My thinking here says that it cannot be done, because there are two different powers of r involved. If you try to factor out the r as a common factor, there will still be an r in the first term.

May 7, 2016

Answer:

Use the quadratic formula to get #r=(-h)/(2)+-(sqrt(pi^2h^2-2piA))/(2pi)#.

Explanation:

Although at first it seems like we can't solve, for #r#, we actually can.

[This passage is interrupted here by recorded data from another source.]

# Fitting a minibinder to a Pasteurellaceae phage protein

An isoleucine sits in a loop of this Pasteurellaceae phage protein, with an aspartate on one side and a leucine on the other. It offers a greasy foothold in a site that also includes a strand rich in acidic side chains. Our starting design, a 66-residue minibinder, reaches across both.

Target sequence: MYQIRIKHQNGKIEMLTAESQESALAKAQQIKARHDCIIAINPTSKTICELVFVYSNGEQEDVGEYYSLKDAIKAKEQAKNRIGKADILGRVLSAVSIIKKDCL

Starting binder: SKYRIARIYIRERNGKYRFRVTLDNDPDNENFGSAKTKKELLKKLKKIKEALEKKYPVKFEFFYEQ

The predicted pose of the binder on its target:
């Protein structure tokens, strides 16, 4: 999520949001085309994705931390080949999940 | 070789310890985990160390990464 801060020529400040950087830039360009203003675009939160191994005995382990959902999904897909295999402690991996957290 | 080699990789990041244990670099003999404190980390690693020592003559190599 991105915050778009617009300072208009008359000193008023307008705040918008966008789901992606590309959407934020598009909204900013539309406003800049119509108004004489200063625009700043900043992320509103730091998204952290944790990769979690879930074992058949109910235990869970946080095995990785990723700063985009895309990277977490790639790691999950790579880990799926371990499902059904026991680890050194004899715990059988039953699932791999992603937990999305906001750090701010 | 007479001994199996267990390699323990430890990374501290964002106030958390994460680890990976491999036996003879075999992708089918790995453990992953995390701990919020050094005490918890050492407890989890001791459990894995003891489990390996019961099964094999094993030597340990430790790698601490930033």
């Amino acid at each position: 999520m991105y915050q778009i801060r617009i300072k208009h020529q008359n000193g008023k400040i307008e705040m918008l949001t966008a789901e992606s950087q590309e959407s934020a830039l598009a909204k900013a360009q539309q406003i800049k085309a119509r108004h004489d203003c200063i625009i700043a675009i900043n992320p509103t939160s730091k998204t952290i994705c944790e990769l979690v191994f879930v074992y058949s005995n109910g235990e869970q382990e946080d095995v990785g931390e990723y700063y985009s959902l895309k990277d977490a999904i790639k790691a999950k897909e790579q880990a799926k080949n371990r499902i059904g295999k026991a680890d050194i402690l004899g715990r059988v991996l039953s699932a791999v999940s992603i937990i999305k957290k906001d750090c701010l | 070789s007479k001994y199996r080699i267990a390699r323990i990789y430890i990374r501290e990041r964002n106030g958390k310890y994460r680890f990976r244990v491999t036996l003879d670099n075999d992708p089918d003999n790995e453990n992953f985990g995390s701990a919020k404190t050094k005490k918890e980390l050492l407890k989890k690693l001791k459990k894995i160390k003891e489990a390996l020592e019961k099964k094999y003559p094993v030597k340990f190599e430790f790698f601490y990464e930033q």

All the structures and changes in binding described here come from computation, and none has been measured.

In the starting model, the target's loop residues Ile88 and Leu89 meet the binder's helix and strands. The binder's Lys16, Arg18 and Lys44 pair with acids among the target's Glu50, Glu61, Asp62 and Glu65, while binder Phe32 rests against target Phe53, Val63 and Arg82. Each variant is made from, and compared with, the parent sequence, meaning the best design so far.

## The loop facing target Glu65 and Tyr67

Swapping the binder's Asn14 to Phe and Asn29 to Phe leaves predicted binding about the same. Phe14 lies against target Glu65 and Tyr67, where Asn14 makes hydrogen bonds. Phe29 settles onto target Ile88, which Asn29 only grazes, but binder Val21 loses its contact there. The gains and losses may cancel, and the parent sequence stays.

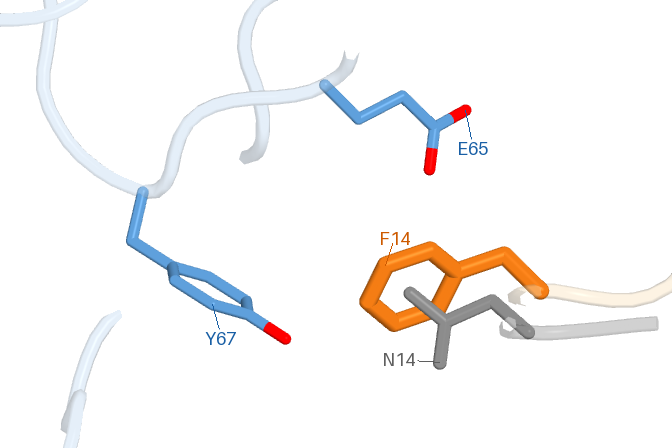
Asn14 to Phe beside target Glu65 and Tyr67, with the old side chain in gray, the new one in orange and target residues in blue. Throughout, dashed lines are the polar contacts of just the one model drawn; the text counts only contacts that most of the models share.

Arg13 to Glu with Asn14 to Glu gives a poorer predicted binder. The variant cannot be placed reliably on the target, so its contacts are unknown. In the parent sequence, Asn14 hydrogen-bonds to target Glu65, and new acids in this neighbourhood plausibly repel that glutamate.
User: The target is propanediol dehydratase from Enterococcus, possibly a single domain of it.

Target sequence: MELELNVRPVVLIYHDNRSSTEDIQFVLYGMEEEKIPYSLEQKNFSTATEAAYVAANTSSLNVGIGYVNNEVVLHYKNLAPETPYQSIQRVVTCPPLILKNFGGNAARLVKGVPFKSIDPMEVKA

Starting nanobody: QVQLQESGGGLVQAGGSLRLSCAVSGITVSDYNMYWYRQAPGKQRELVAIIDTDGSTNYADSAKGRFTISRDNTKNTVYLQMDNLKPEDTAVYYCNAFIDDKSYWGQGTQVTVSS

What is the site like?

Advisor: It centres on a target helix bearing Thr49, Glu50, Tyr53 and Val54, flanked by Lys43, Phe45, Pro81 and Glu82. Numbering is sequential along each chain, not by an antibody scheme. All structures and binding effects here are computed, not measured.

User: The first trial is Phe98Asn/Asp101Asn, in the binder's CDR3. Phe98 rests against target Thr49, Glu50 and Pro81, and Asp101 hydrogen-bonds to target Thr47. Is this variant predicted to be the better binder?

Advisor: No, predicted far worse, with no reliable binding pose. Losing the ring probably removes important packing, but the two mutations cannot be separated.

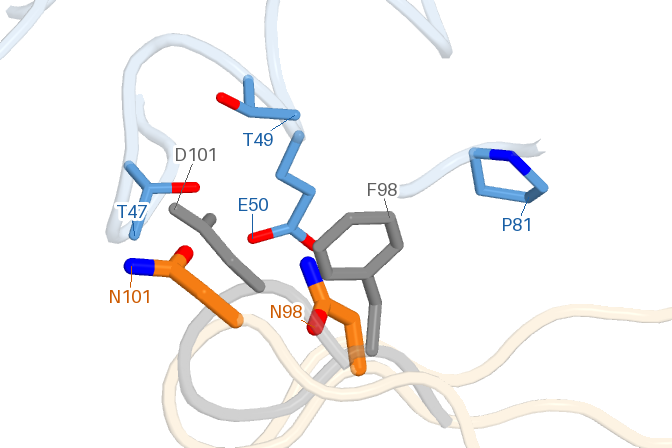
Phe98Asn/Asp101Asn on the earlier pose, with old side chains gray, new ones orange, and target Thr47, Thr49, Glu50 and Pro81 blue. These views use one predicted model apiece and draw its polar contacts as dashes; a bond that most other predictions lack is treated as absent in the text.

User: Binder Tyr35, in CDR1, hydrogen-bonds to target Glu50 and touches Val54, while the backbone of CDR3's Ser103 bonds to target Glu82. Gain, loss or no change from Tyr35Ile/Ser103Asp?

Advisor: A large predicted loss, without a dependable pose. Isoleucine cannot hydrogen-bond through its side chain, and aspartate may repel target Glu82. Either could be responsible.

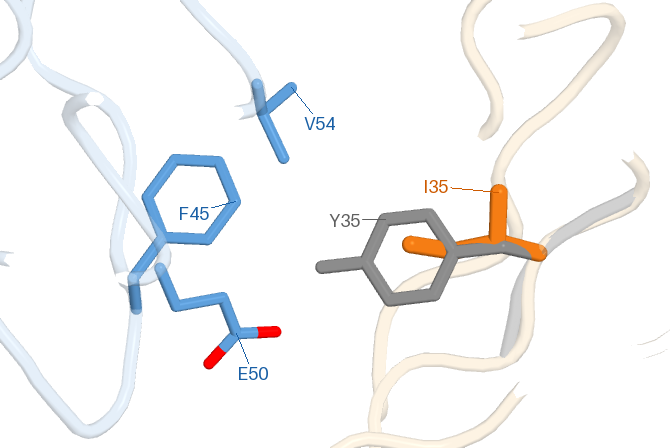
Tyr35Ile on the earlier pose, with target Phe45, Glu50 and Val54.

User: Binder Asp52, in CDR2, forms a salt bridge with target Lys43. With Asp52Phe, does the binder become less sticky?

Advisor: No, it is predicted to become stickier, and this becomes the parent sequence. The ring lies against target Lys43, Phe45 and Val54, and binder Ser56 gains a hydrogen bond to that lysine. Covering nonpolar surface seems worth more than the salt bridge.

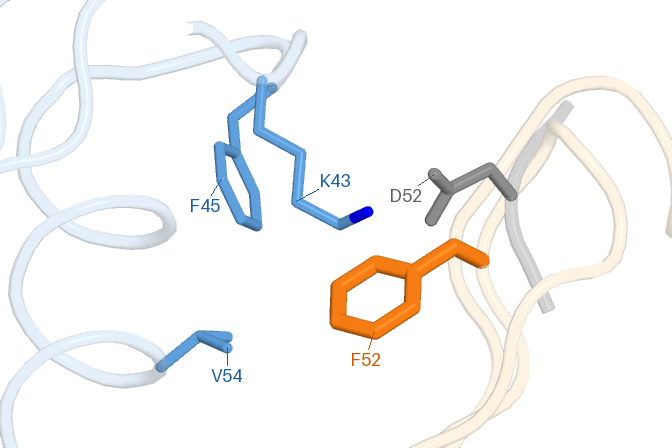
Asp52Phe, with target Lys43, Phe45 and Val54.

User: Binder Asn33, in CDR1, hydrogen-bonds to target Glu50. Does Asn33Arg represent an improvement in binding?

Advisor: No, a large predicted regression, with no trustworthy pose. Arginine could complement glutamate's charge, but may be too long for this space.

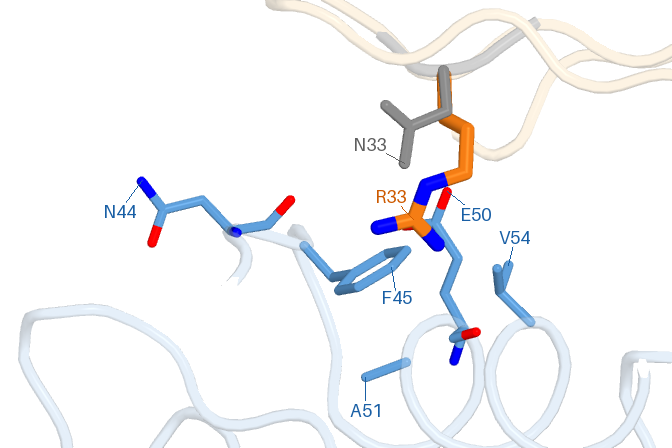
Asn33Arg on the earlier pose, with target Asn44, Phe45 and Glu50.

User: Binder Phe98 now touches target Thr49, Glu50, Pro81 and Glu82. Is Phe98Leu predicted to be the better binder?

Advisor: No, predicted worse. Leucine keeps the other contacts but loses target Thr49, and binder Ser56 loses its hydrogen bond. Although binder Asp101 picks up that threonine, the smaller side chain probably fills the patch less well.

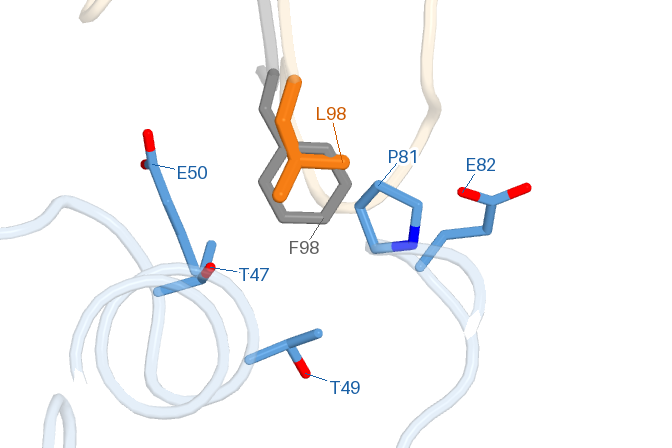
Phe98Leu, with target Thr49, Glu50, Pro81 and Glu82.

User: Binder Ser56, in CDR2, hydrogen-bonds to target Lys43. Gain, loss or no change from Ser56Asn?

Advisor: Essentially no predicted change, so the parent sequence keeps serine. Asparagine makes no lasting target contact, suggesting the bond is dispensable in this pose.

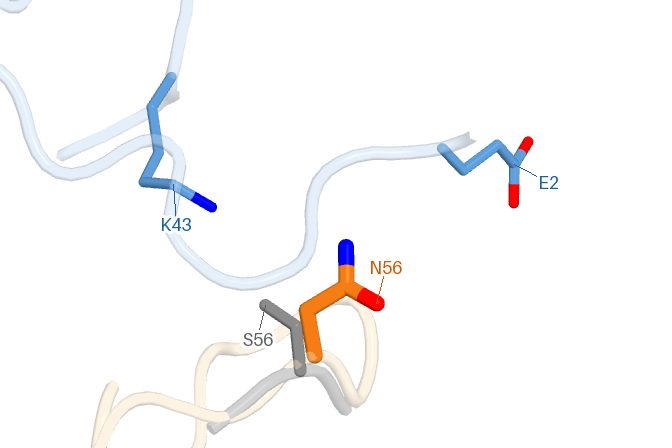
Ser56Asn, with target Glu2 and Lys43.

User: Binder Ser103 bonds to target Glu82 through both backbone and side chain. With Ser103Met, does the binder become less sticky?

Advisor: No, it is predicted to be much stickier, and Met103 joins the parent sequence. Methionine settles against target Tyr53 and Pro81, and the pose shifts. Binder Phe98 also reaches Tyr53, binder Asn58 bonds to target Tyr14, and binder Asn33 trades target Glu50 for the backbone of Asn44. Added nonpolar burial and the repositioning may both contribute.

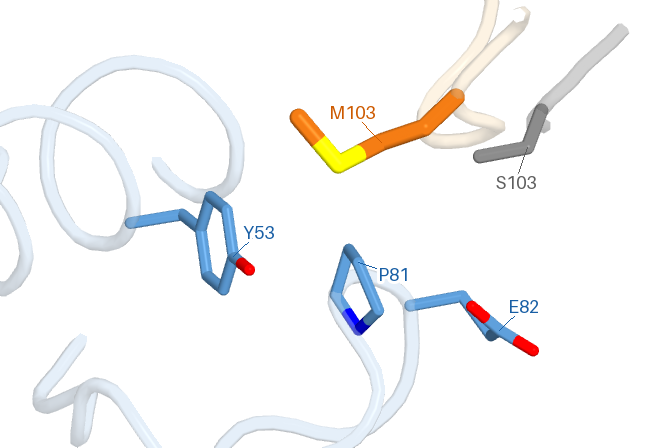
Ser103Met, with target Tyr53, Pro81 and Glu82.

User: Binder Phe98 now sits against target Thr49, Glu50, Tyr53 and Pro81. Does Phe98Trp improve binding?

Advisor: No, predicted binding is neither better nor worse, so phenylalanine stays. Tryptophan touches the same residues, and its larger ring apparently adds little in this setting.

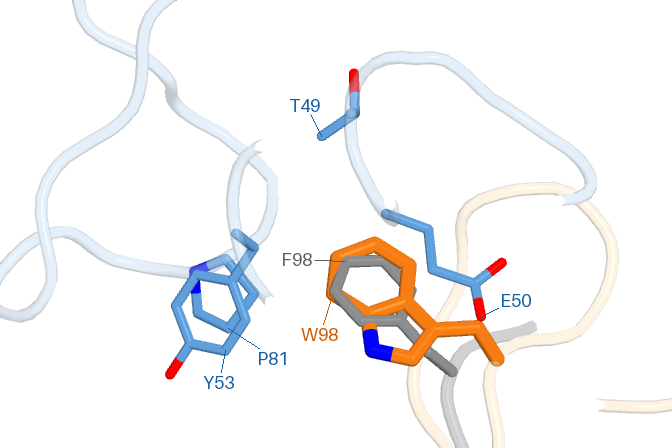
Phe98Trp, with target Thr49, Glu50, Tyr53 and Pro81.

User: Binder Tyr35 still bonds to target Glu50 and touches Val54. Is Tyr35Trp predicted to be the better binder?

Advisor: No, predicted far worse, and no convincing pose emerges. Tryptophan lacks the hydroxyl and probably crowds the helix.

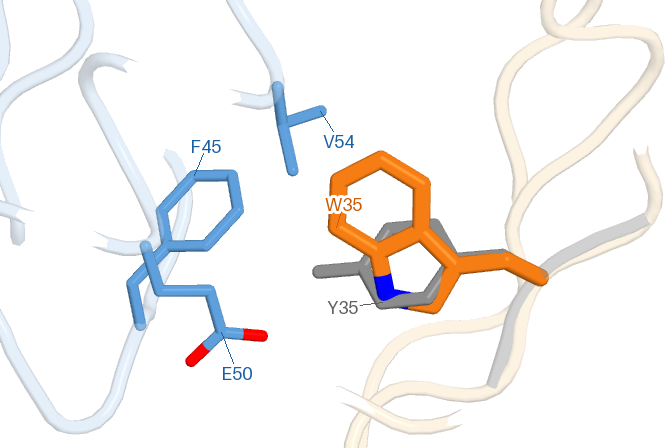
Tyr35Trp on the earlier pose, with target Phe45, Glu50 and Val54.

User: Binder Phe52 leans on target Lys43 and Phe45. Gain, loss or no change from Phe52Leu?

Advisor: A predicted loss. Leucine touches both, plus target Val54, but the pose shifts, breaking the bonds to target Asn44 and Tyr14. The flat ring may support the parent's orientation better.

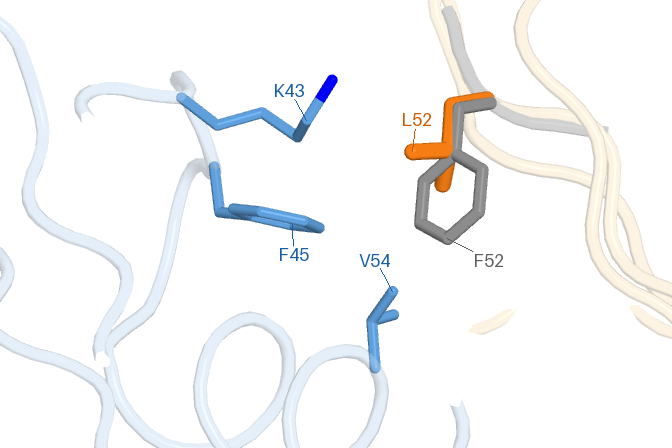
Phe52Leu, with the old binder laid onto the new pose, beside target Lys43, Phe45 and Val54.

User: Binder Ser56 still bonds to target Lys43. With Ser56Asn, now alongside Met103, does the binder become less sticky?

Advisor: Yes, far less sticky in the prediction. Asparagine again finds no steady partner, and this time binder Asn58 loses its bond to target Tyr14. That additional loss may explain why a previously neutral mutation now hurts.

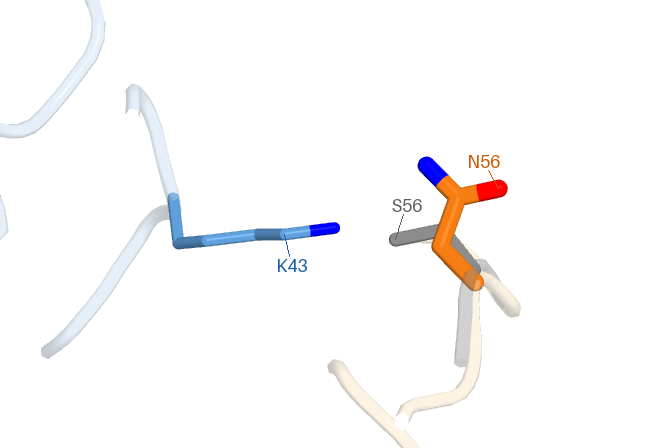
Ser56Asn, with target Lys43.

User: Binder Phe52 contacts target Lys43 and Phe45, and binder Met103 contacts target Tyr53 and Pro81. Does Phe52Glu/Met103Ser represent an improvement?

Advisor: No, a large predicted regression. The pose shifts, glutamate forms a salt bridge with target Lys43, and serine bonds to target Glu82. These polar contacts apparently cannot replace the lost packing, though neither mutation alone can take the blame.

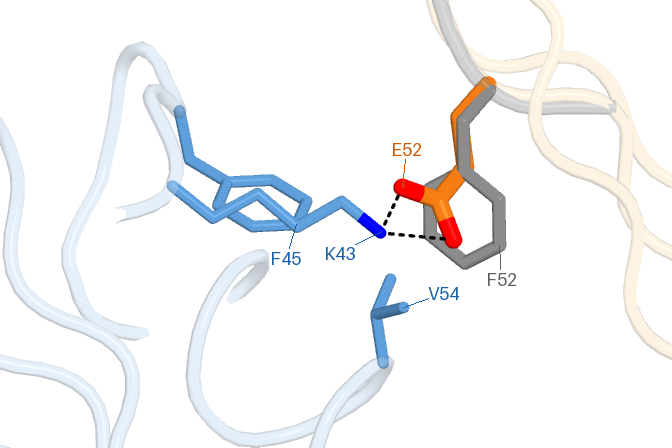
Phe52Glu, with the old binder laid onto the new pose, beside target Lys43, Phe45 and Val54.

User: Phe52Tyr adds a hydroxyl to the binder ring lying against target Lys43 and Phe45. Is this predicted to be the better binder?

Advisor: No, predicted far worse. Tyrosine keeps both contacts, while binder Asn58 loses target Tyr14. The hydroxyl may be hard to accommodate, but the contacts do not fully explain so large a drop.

Note that if subtract #A# from both sides, we get:
#0=2pir^2+2pirh-A#

If we take out the #2pi# and #h#, we get this simple equation:
#0=r^2+r-A#

We know that #2pi#, #h#, and #A# are constants, so what we have here is a quadratic equation of the form #0=ar^2+br+c#. In our case, #a=2pi#, #b=2pih#, and #c=A#. We can solve for #r# using the quadratic formula:
#r=(-b+-sqrt(b^2-4ac))/(2a)#

Making the substitutions #a=2pi#, #b=2pih#, and #c=A#, we have:
#r=(-(2pih)+-sqrt((2pih)^2-4(2pi)(A)))/(2(2pi))#
#=(-2pih+-sqrt(4pi^2h^2-4(2pi)(A)))/(4pi)#
#=(-2pih+-sqrt(4(pi^2h^2-2piA)))/(4pi)#
#=(-2pih)/(4pi)+-(2sqrt(pi^2h^2-2piA))/(4pi)#
#=(-h)/(2)+-(sqrt(pi^2h^2-2piA))/(2pi)#

Certainly not the cleanest expression, but it will do.